Content starts

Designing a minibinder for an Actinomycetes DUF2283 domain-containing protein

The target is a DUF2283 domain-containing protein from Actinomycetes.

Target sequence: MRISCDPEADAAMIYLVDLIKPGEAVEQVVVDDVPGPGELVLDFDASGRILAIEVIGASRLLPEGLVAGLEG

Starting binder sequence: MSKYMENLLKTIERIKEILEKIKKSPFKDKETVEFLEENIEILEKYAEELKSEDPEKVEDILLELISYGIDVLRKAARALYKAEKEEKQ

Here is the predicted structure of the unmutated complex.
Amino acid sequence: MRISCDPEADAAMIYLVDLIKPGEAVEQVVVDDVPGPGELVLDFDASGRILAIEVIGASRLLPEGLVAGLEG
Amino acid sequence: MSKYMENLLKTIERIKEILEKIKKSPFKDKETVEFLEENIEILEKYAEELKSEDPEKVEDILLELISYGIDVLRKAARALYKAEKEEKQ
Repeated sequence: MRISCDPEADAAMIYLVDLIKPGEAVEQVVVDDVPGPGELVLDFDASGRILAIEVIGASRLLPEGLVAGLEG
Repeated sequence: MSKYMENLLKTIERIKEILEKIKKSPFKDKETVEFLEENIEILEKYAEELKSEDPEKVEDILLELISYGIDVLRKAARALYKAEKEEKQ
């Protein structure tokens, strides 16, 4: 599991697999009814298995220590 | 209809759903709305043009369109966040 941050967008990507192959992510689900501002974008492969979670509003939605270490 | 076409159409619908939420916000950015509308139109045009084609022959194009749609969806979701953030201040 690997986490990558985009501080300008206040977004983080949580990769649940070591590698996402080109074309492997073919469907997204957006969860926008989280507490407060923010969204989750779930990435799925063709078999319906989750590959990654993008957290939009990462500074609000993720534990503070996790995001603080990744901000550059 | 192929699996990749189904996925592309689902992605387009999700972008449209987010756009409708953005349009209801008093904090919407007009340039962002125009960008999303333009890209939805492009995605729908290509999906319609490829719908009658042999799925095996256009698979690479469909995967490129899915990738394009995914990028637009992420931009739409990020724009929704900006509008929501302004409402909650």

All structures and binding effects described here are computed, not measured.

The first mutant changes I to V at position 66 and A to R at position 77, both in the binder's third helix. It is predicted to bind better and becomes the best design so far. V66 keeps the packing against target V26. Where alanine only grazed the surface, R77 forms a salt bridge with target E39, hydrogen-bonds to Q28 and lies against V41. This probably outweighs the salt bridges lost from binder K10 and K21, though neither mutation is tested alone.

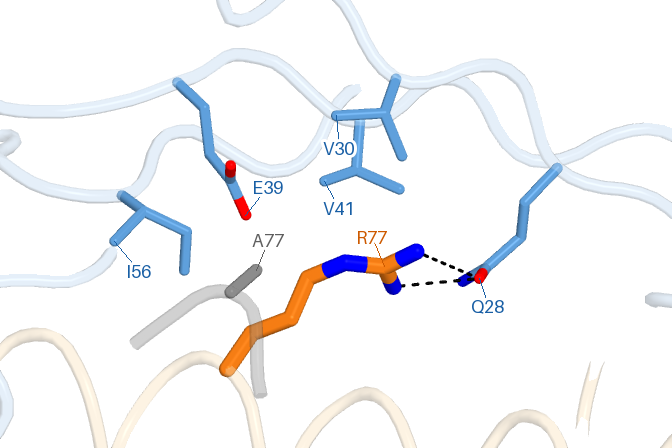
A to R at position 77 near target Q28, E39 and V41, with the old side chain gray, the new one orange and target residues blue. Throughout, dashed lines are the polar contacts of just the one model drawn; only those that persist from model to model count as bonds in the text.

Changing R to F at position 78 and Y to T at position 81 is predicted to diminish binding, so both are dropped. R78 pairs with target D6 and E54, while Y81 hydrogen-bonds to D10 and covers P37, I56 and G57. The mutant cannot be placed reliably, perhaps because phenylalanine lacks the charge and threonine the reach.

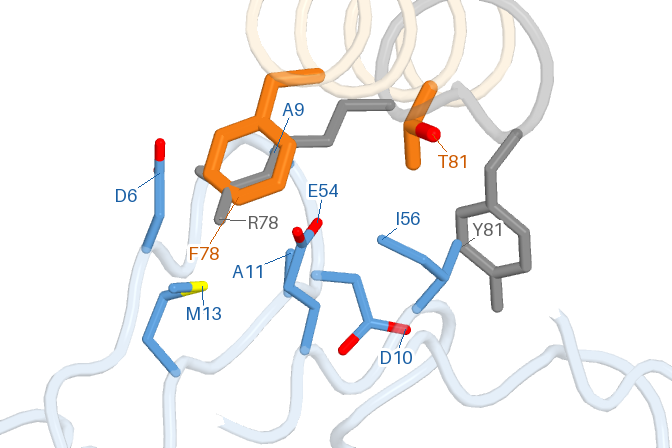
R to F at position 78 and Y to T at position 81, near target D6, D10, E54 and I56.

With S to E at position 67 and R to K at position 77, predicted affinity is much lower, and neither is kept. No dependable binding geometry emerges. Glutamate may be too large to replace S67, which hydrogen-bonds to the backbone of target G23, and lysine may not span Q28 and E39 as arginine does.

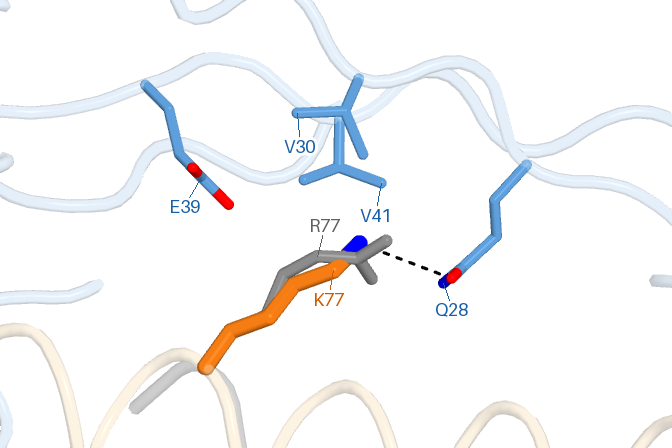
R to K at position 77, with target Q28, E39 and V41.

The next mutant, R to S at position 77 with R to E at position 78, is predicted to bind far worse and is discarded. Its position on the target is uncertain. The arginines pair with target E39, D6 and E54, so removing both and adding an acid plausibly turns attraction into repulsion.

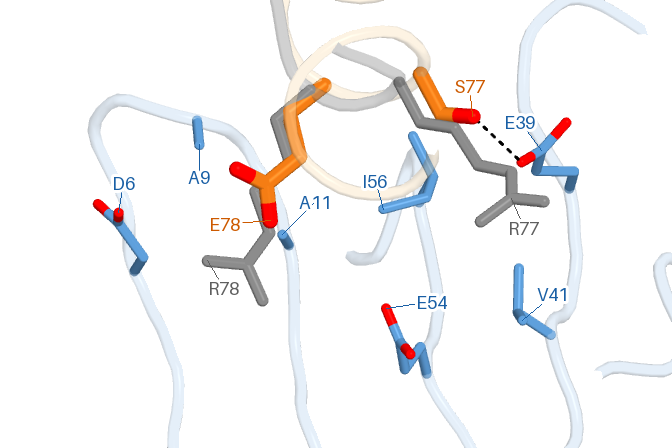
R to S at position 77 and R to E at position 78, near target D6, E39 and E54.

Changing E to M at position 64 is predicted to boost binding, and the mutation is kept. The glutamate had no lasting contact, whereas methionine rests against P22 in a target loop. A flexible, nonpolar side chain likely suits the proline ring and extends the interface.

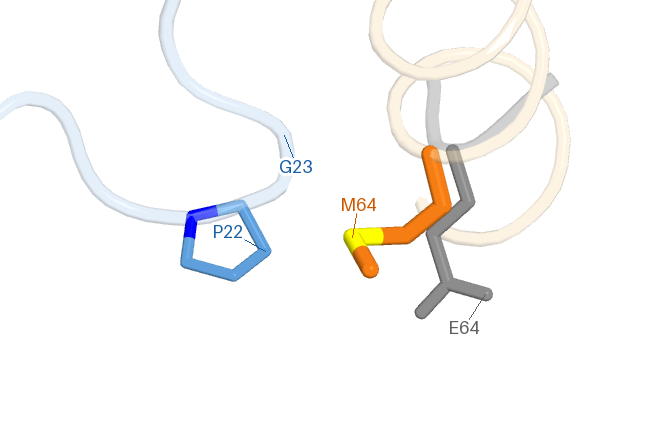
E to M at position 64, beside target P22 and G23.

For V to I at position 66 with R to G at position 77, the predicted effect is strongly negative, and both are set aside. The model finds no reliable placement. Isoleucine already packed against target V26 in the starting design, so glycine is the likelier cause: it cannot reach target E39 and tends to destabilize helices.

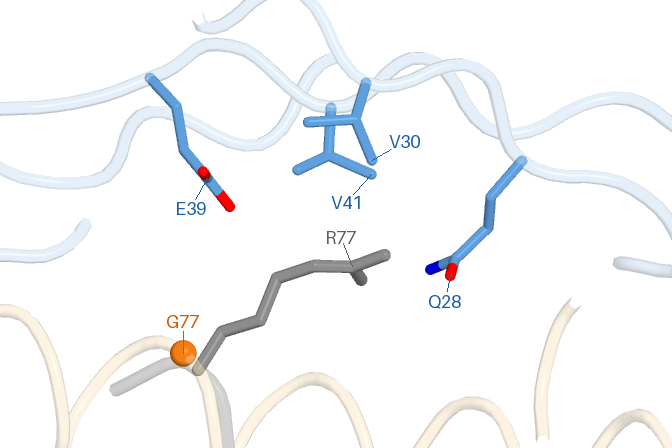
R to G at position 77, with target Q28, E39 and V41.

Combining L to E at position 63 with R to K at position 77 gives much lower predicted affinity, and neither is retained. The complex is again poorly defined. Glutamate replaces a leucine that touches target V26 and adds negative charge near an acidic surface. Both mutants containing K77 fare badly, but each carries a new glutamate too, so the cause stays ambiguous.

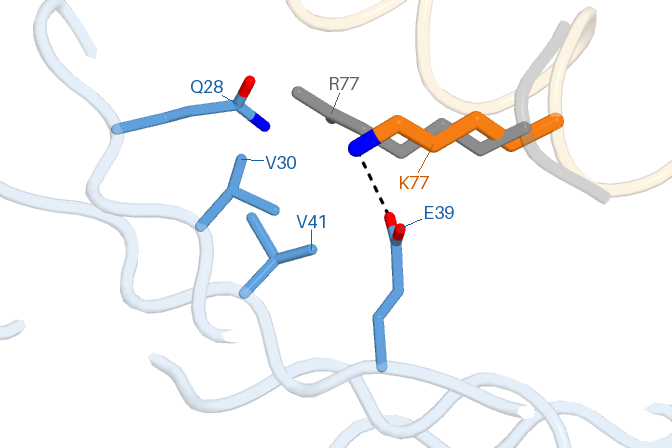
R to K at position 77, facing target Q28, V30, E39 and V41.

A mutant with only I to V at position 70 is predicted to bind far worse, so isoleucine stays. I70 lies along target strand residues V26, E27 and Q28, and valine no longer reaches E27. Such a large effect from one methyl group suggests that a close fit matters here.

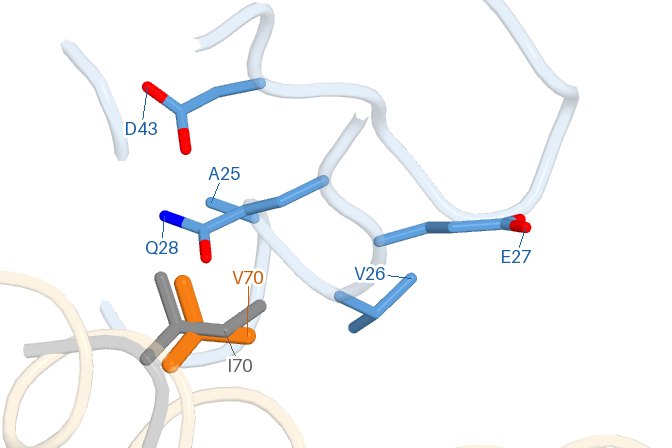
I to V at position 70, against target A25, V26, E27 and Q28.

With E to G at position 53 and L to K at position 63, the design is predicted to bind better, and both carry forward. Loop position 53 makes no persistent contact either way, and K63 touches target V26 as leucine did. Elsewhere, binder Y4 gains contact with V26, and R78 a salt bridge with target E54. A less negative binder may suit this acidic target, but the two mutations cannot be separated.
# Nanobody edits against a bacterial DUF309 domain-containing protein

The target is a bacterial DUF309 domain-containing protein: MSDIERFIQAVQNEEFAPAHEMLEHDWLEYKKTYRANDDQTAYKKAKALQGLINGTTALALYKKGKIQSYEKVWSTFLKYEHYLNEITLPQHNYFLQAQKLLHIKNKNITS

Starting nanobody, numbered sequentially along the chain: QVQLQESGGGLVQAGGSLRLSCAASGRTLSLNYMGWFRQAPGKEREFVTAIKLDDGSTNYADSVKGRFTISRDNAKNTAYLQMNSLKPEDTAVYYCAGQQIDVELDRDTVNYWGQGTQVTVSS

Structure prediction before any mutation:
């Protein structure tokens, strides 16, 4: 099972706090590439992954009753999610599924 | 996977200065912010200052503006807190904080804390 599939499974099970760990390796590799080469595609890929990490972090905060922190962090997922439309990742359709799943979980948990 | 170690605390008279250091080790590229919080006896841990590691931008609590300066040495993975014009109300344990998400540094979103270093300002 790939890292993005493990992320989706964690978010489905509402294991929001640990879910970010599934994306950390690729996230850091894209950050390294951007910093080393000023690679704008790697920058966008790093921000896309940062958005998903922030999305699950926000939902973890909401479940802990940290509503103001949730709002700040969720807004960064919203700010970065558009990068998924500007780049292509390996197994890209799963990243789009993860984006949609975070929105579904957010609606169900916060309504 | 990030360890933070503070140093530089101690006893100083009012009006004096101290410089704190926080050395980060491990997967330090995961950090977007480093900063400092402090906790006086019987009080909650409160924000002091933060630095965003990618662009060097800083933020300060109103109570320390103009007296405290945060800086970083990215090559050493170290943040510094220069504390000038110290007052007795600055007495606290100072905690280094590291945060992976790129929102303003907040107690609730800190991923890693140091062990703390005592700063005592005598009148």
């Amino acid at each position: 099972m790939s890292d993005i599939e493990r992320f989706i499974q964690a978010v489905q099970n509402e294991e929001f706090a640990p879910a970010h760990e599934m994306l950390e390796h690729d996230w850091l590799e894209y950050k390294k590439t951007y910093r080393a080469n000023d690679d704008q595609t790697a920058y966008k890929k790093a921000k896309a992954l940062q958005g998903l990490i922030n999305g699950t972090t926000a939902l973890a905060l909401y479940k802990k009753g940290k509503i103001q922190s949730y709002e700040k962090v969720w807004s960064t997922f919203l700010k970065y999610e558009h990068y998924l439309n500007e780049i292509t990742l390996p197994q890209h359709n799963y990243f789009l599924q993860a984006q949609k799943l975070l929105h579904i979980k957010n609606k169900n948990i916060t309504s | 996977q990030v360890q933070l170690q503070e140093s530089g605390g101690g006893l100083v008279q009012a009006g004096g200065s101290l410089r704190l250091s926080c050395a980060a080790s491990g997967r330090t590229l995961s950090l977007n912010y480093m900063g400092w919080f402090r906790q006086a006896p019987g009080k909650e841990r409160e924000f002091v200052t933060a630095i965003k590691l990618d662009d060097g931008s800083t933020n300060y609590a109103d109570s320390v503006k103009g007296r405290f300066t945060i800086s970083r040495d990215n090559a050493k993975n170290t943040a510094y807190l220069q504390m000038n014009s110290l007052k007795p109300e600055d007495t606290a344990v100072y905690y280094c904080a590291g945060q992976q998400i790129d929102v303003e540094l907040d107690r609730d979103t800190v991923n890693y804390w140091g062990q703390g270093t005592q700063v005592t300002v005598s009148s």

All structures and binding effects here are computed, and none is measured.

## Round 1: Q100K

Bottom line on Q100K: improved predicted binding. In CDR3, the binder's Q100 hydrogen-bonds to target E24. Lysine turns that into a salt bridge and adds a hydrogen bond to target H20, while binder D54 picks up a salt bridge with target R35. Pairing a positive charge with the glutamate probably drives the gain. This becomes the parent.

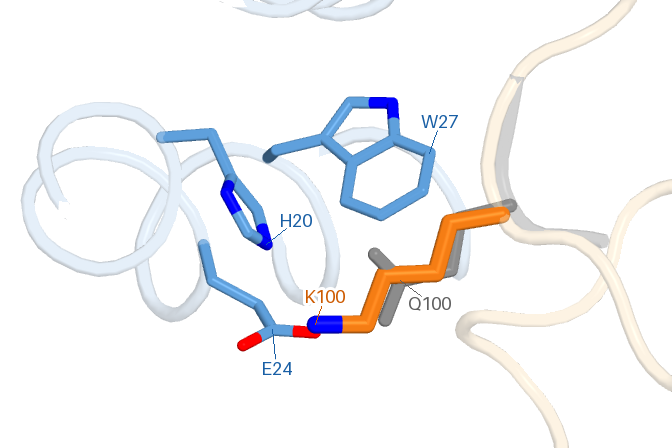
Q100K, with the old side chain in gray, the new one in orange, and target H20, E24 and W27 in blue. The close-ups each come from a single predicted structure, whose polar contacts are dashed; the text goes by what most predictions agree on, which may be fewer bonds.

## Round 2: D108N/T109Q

Content ends

Working from the entries above, please transcribe only the lines from the line with "The next mutant, R" through the line with "R to G at position 77, with", exactly, with both end lines and without pictures.

▶ Result for this exercise:
The next mutant, R to S at position 77 with R to E at position 78, is predicted to bind far worse and is discarded. Its position on the target is uncertain. The arginines pair with target E39, D6 and E54, so removing both and adding an acid plausibly turns attraction into repulsion.

R to S at position 77 and R to E at position 78, near target D6, E39 and E54.

Changing E to M at position 64 is predicted to boost binding, and the mutation is kept. The glutamate had no lasting contact, whereas methionine rests against P22 in a target loop. A flexible, nonpolar side chain likely suits the proline ring and extends the interface.

E to M at position 64, beside target P22 and G23.

For V to I at position 66 with R to G at position 77, the predicted effect is strongly negative, and both are set aside. The model finds no reliable placement. Isoleucine already packed against target V26 in the starting design, so glycine is the likelier cause: it cannot reach target E39 and tends to destabilize helices.

R to G at position 77, with target Q28, E39 and V41.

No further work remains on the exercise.